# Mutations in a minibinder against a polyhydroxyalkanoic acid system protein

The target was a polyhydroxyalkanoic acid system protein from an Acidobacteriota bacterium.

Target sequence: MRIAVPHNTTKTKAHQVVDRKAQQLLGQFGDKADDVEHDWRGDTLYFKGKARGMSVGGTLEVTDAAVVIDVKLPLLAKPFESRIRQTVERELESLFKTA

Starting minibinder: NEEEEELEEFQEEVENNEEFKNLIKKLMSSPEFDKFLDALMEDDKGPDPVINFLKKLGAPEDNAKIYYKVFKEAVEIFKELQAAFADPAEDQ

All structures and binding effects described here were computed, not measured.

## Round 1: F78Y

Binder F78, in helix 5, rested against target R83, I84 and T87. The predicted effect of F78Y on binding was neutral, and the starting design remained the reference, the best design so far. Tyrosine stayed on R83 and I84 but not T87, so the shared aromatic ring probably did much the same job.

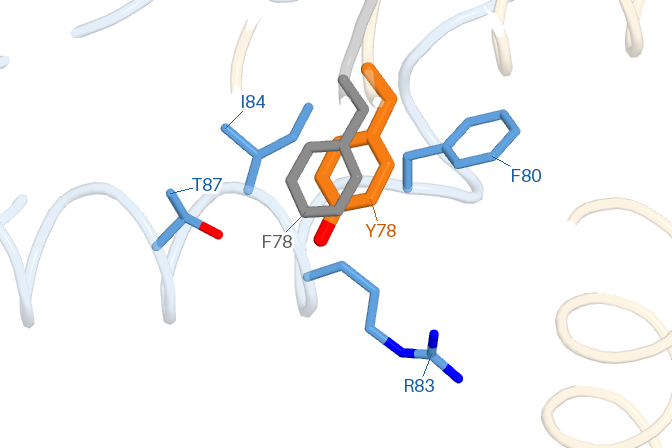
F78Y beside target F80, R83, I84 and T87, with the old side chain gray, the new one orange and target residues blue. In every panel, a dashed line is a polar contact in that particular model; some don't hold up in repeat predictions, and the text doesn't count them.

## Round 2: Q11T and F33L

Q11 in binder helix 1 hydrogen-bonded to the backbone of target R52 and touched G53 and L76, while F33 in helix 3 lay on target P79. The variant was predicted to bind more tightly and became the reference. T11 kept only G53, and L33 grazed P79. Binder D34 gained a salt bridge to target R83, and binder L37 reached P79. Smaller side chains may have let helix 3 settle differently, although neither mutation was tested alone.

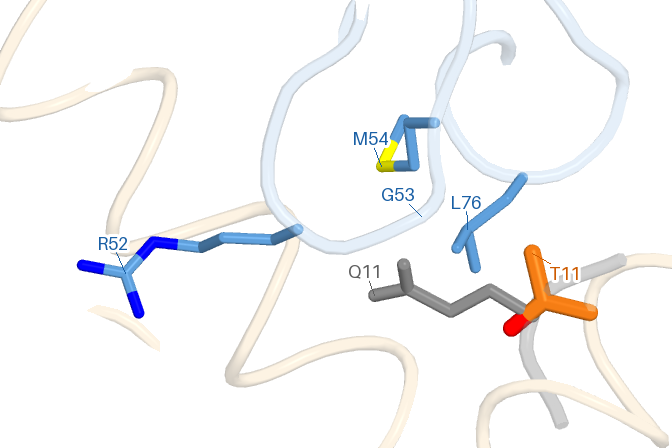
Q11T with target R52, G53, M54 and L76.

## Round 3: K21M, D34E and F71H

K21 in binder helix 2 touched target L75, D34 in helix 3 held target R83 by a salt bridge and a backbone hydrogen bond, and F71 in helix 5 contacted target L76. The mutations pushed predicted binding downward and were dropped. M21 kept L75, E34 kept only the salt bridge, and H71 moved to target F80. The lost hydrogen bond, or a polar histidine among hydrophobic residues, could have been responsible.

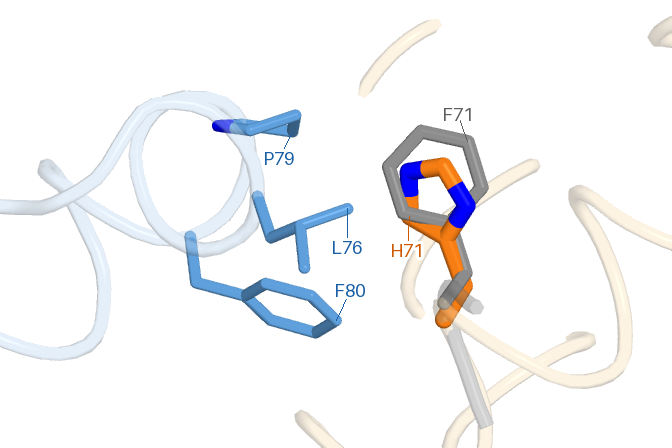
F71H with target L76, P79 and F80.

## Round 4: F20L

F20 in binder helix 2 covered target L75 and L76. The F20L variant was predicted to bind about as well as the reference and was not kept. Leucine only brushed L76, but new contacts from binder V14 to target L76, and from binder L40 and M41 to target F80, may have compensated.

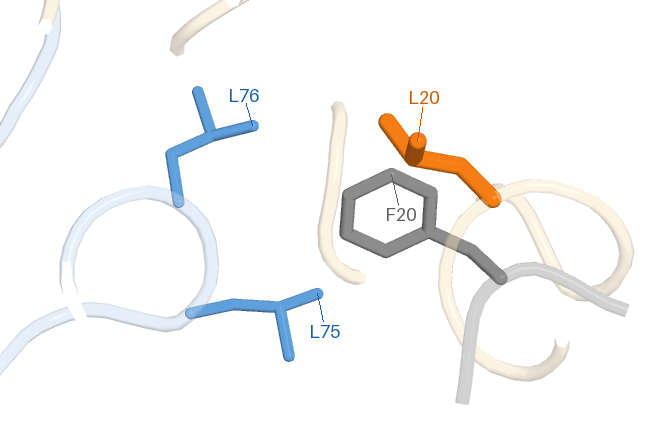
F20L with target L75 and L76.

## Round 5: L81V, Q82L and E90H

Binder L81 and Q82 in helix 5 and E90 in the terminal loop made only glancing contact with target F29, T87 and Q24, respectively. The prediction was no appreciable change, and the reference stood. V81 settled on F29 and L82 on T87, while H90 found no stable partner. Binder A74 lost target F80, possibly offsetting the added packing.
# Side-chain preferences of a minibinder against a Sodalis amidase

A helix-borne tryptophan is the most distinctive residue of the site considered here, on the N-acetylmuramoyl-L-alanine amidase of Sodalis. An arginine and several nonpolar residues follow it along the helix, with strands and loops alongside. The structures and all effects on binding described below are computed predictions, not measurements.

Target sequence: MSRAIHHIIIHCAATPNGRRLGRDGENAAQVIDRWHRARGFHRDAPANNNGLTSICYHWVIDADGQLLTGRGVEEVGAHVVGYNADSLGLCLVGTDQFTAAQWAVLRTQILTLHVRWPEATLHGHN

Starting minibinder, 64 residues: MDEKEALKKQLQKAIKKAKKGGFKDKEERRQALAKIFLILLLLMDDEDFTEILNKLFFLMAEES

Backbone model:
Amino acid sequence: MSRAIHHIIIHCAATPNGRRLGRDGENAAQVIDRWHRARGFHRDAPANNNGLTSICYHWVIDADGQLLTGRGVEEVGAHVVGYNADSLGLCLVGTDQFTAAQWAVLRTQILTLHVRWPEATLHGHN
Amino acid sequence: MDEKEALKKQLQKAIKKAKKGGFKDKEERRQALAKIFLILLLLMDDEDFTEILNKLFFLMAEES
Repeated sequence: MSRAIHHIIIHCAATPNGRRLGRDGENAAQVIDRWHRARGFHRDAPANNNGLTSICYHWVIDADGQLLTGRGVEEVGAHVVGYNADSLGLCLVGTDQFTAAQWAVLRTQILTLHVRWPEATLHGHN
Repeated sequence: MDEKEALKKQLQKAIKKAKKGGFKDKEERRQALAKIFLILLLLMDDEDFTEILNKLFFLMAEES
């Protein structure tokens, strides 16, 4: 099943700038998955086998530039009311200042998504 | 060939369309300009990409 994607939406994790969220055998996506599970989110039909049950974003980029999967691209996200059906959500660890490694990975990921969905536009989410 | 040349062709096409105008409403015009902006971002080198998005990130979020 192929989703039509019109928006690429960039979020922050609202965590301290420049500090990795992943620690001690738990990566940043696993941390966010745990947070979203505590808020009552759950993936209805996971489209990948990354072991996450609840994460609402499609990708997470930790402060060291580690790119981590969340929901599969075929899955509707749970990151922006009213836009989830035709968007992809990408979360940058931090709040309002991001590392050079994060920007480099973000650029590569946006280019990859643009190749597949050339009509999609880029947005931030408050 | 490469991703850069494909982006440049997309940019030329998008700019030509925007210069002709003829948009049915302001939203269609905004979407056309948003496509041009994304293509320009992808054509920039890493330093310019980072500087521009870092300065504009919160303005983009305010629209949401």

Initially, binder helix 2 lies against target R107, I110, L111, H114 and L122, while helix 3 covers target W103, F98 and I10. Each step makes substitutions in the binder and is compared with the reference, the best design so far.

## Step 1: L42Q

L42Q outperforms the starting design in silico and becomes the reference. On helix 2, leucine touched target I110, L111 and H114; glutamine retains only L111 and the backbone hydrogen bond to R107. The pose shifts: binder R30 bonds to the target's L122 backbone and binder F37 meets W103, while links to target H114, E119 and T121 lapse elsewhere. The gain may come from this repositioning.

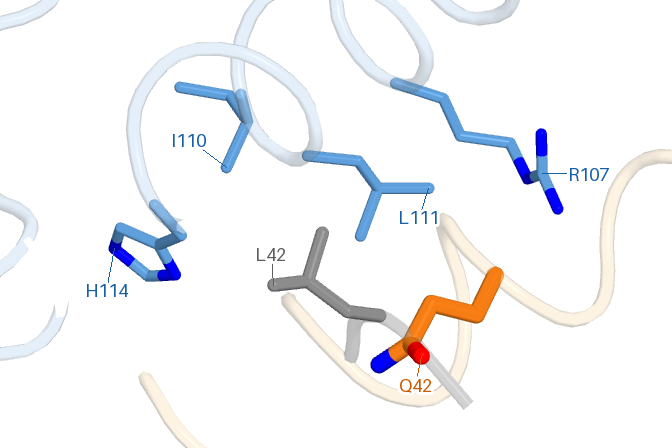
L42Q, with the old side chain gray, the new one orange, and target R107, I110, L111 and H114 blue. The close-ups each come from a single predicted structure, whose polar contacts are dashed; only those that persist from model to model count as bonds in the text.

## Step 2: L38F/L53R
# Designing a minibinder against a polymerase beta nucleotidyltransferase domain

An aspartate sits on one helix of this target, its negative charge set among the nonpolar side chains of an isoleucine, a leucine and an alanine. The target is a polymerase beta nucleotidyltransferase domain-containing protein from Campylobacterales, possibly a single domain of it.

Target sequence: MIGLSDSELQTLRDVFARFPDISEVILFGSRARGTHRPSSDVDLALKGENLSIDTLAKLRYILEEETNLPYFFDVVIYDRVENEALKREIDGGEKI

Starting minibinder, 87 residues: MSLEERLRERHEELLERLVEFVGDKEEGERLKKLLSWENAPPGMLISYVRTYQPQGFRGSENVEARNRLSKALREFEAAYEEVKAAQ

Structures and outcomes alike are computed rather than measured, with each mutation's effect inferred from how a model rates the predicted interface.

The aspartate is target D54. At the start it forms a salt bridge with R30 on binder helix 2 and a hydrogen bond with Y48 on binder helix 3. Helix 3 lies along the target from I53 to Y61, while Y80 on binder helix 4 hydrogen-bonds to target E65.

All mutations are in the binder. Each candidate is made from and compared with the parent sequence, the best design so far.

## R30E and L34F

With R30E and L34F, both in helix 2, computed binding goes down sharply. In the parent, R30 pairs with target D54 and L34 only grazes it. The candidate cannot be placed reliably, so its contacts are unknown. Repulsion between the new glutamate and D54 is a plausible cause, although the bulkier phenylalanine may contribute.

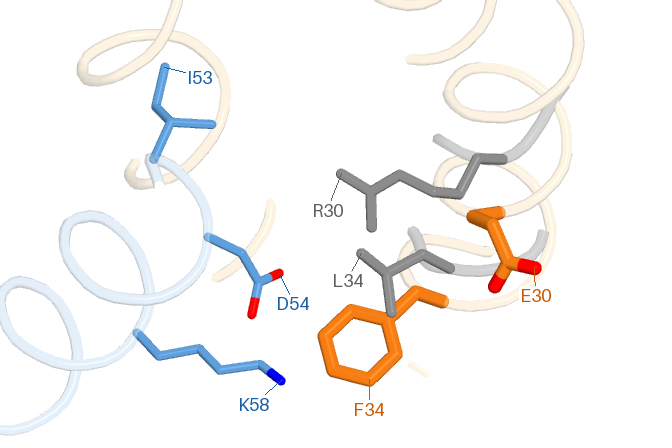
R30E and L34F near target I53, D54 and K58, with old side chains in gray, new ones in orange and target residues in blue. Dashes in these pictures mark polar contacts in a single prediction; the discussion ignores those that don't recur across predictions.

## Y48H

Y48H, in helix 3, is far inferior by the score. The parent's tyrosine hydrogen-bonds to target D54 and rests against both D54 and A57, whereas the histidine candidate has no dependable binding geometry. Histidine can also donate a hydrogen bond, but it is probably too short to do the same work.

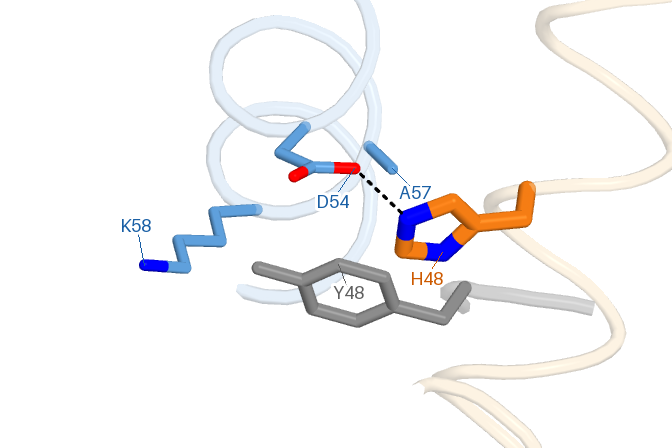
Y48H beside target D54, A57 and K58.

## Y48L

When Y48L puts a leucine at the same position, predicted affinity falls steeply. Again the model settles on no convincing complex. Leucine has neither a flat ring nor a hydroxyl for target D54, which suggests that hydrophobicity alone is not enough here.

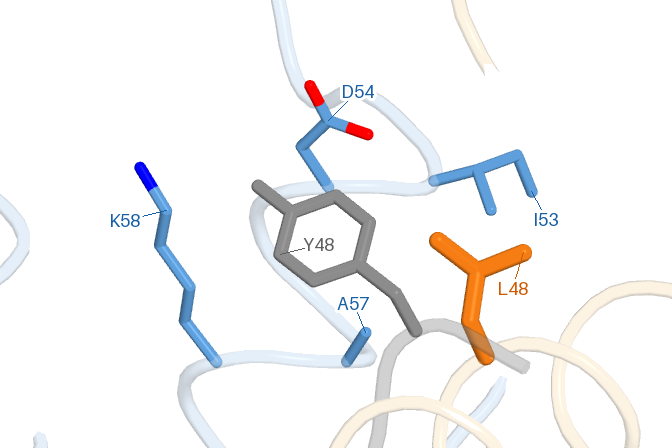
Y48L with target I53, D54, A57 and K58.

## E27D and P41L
------------------------------------------------------------------------
Working through the entries above, copy every line in which "variant" is found.

## Written answer:
Q11 in binder helix 1 hydrogen-bonded to the backbone of target R52 and touched G53 and L76, while F33 in helix 3 lay on target P79. The variant was predicted to bind more tightly and became the reference. T11 kept only G53, and L33 grazed P79. Binder D34 gained a salt bridge to target R83, and binder L37 reached P79. Smaller side chains may have let helix 3 settle differently, although neither mutation was tested alone.
F20 in binder helix 2 covered target L75 and L76. The F20L variant was predicted to bind about as well as the reference and was not kept. Leucine only brushed L76, but new contacts from binder V14 to target L76, and from binder L40 and M41 to target F80, may have compensated.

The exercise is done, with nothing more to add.